The new shoes. I promised myself if I stick with it, I'll spring
for a giant upgrade when it's time to get new ones.
(and yeah- they're silver space man shoes. :o})
How do you want to live, feel, love, be; what do you want to do with your one precious life and who's gonna decide how much permission you have? It’s not against the law to run down the street, all 200 pounds of me jigglin and wigglin to Godsmack, puffin and blowin, and causing the earth to tremble as I come (baBOOM ba BOOM). And besides, it makes me feel so. damn. good. to do it. No snarky little punk’s sneer, imagined or otherwise, is gonna keep me from it.

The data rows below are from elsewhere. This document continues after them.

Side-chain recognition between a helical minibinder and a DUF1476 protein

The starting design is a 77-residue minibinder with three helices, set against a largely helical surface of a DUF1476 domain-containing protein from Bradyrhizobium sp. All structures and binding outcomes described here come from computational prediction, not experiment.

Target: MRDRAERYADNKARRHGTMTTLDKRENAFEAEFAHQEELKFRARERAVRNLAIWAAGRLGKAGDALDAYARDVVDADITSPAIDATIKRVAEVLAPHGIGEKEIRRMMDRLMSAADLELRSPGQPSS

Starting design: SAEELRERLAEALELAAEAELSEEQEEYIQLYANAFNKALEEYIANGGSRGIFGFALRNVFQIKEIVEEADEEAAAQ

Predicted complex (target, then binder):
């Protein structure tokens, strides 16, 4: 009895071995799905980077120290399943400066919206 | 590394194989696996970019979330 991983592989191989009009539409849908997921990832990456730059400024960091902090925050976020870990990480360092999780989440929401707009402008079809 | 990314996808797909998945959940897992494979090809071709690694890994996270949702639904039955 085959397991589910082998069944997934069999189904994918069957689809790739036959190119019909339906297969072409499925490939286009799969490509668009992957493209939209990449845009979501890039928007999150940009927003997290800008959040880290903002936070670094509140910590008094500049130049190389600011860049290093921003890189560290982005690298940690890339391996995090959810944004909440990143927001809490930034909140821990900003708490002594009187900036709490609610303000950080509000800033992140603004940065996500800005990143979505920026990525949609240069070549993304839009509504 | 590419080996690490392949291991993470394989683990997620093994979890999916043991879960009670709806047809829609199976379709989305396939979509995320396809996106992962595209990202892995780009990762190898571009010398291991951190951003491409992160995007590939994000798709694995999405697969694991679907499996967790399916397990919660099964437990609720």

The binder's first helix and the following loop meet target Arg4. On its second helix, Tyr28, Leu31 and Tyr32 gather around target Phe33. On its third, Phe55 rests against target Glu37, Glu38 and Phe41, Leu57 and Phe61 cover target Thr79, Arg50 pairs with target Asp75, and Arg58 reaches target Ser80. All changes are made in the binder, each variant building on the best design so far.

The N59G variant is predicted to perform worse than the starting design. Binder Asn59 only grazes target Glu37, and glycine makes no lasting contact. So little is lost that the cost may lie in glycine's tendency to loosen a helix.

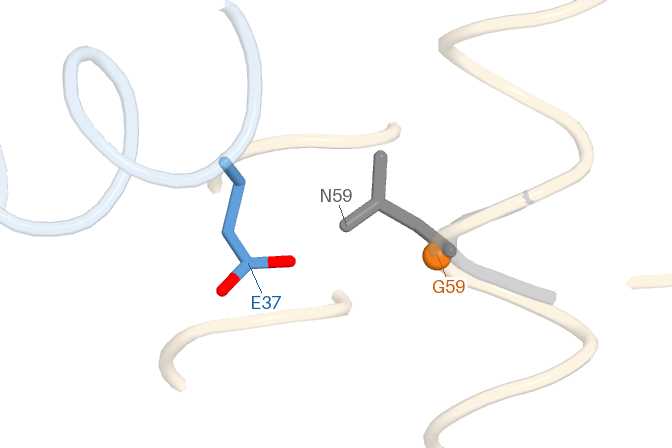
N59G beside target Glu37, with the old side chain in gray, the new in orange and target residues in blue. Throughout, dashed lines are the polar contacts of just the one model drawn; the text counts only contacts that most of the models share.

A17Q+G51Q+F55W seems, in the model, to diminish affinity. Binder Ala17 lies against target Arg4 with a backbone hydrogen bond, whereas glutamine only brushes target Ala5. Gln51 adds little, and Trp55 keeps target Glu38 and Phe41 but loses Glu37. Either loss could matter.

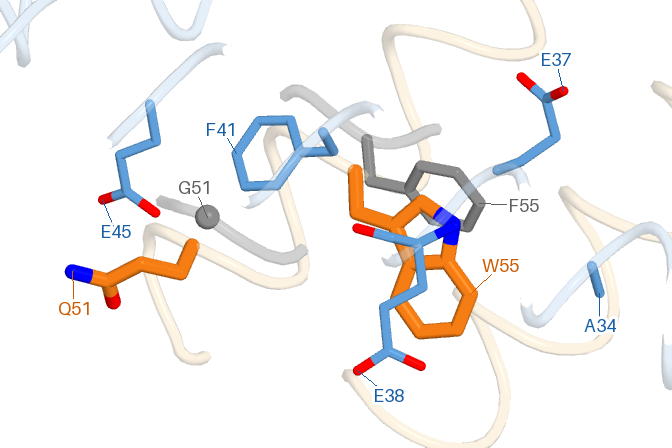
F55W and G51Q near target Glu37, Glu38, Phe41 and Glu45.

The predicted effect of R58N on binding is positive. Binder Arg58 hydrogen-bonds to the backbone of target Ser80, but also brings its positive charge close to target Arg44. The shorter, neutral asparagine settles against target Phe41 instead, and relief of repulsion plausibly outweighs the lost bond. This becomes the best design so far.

I make a big noise, but the truth is, I say these things because I need to hear them. Often.
Next time you wanna get out on the dance floor and shake your money maker, but your worried about how you’ll look, think about me heading down the back roads of the bottoms outside Arcata, looking like the Pillsbury Dough Girl in a tye dye shirt and a mohawk, with oh-so-sharp-and-comfy new space age joggin shoes, alternately grimacing and smiling like an idiot. Feel free to feel cooler-by-comparison. I don't mind. Just don't tell me about it.

“Don’t ask what the world needs. Ask what makes you come alive, and go do it. Because what the world needs is people who have come alive.” ~ Howard Thurman


I was on my way to the Marsh to meet a friend after my run today and there, heading down a busy main street, were two adorable young fattish girls running together. They were absolutely beautiful. My heart sang out, "You GO GIRLS!"  I was completely inspired. Again.

I am in a RUNNING program. Go ME!









2 comments:

  1. Thank you for the laughs, inspiration and not disqualifying your ROCK STAR status! So... you wanna go running?

    Big Hugs,

    Lo

    ReplyDelete
  2. :)
    Thanks Lo! I do!
    I'll show you my schedule and you decide if you can live with my baby-step pace right now...
    I'm doing 3mins run/ 1 min walk x's 5 right now. Or something like that (I haven't looked at the schedule yet today).


    Thank you Queenmaster Mama! It's completely mutual luv!